“事都办完了,尘埃落定了,这‘查验’的人才姗姗来迟。”
他不屑地撇撇嘴,将软甲最后一块护臂放入包袱。
“就是!”汤贲也附和道,脸上也带着不以为然的神色。边军向来对地方官府的做派看不上眼。
他又一拍脑袋,一语道破:“不过,朱胖子特意来请大人过去,分明就是为了帮他撑撑腰杆。”
汤贲一语道破朱文的心思,秦猛嘴角那丝冷峭更明显了几分。
他本不欲掺和地方与州府的纠葛,但朱文既然将“感激”实实在在地放在了床榻上,此刻又点名求救,于情于理,他都不能完全置身事外。
何况,朱文上报州府几天时间,这州府才来人也未免太过巧合,不排除来抢夺功劳的意思。
“看看再说。”秦猛语气平淡,当先向外走去。他倒要瞧瞧,这州府迟来点人唱的是哪一出。
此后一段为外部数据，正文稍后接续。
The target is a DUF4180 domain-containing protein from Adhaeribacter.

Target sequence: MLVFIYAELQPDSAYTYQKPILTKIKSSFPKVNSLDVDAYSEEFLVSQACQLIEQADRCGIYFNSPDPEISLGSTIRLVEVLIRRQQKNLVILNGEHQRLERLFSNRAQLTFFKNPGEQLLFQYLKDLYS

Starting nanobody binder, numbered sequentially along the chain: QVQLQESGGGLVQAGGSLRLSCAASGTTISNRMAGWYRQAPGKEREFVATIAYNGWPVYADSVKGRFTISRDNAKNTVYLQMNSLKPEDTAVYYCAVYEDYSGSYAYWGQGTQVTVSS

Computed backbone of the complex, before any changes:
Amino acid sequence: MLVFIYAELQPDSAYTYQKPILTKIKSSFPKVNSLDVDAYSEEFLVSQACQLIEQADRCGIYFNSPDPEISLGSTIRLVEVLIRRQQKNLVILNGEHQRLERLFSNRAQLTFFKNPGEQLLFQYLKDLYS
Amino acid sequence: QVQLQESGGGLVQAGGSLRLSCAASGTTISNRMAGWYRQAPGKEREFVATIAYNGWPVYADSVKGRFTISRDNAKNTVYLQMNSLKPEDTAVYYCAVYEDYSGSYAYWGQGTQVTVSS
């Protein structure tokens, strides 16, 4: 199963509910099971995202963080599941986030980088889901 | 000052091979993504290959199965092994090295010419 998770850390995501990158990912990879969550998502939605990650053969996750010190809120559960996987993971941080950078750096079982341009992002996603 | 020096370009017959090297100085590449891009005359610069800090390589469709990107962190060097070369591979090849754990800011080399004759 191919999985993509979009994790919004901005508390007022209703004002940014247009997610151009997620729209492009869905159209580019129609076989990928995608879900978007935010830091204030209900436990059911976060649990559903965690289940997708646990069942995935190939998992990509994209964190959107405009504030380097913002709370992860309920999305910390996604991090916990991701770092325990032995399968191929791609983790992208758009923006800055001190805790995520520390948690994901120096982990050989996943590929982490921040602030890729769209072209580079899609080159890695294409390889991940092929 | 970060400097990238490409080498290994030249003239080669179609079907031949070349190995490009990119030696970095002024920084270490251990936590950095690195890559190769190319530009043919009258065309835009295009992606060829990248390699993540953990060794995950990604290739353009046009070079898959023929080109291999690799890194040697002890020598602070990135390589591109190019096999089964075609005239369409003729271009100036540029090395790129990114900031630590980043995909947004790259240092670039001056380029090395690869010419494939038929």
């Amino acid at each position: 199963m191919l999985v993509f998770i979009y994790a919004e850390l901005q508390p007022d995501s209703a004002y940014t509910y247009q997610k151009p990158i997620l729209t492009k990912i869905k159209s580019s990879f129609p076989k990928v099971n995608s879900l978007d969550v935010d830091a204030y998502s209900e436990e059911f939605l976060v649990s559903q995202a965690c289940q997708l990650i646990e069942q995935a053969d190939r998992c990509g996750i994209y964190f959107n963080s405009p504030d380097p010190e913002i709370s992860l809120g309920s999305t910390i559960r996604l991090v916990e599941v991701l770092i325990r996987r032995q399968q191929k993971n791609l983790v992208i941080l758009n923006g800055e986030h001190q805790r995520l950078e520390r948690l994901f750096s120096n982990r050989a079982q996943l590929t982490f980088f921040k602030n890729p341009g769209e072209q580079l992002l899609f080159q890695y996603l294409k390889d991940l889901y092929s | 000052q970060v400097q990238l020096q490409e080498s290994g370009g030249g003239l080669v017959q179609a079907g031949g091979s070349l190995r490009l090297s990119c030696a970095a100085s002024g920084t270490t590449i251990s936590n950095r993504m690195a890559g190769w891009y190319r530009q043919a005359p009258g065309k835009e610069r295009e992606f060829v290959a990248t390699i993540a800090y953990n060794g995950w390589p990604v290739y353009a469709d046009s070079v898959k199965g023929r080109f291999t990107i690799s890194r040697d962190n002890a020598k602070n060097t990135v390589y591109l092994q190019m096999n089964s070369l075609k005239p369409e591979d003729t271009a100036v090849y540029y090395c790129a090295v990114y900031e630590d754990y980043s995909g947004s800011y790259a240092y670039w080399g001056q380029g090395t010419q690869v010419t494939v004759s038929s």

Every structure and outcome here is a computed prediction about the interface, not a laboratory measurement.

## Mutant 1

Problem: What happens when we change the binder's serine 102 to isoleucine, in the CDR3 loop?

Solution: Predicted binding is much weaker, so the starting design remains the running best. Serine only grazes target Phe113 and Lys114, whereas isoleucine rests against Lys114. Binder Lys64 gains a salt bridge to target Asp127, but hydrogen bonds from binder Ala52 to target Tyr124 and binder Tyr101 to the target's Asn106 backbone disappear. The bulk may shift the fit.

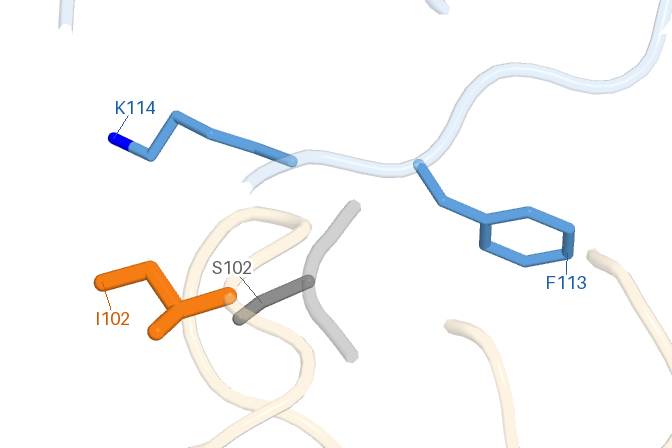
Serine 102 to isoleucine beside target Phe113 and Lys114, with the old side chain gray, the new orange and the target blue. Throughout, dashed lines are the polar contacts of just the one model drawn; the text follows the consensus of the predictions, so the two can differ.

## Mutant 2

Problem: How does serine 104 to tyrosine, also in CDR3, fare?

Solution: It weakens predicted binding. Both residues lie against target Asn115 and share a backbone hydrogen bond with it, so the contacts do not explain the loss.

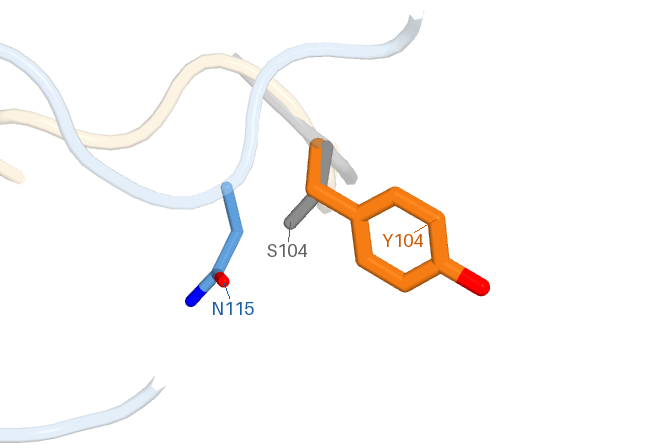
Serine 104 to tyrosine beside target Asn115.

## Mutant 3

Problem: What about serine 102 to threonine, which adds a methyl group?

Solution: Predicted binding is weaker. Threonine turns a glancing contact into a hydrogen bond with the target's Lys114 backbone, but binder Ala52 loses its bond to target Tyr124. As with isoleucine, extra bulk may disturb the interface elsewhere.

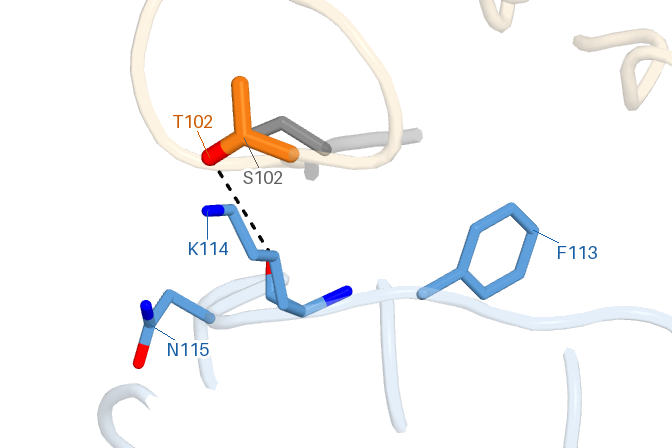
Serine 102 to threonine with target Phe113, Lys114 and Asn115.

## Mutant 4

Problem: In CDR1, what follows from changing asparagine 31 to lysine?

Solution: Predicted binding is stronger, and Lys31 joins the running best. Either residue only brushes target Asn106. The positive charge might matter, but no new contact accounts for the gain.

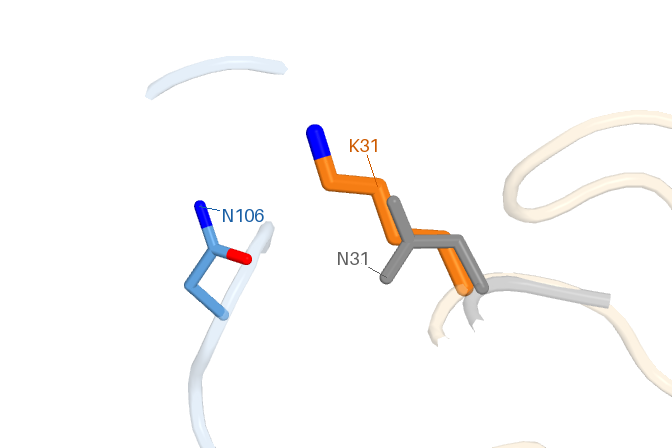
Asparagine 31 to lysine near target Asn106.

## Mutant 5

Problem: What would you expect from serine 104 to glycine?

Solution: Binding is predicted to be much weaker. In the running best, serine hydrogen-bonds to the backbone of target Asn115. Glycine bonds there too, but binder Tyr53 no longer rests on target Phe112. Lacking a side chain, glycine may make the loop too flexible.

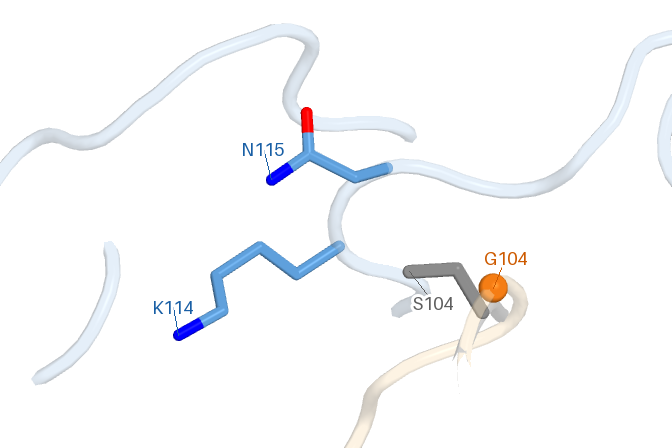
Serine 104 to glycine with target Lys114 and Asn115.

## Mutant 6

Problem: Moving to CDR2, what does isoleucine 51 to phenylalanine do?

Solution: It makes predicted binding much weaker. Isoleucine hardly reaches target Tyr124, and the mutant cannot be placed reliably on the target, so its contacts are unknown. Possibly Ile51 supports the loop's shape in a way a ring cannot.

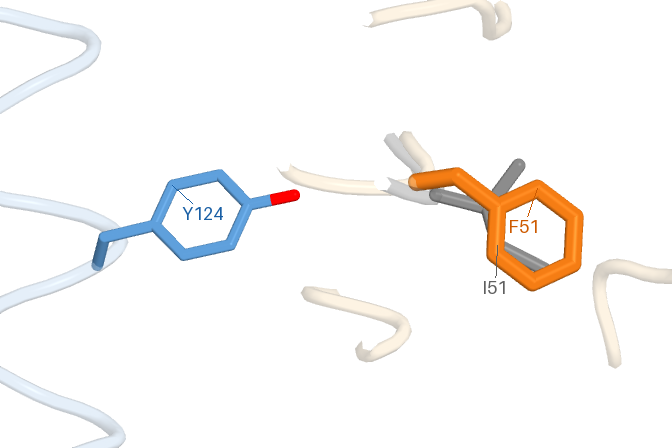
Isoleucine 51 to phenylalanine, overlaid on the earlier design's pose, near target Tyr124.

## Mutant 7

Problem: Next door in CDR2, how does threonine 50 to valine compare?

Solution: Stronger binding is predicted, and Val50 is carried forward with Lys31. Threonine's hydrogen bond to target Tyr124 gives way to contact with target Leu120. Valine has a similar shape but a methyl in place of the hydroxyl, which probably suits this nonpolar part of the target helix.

刚穿过连接前后衙的回廊,来到前厅附近,便觉气氛不对。
原本在前院伺候的衙役个个面色紧张,探头探脑,眼神里带着惊慌。
衙门外传来密集的马蹄声、甲胄摩擦声以及粗声大气的呼喝,嘈杂之中透着一股不容置疑的压迫感。
秦猛面色不变,带着汤贲等人,径直越过县衙大门。
门外景象,让见惯了军阵的秦猛也目光微微一凝。
只见县衙前宽阔的街面上,黑压压列着至少两三百名官兵。人人身披制式轻铁甲,打着州府的旗号,刀出鞘,弓上弦,一股肃杀之气弥漫开来。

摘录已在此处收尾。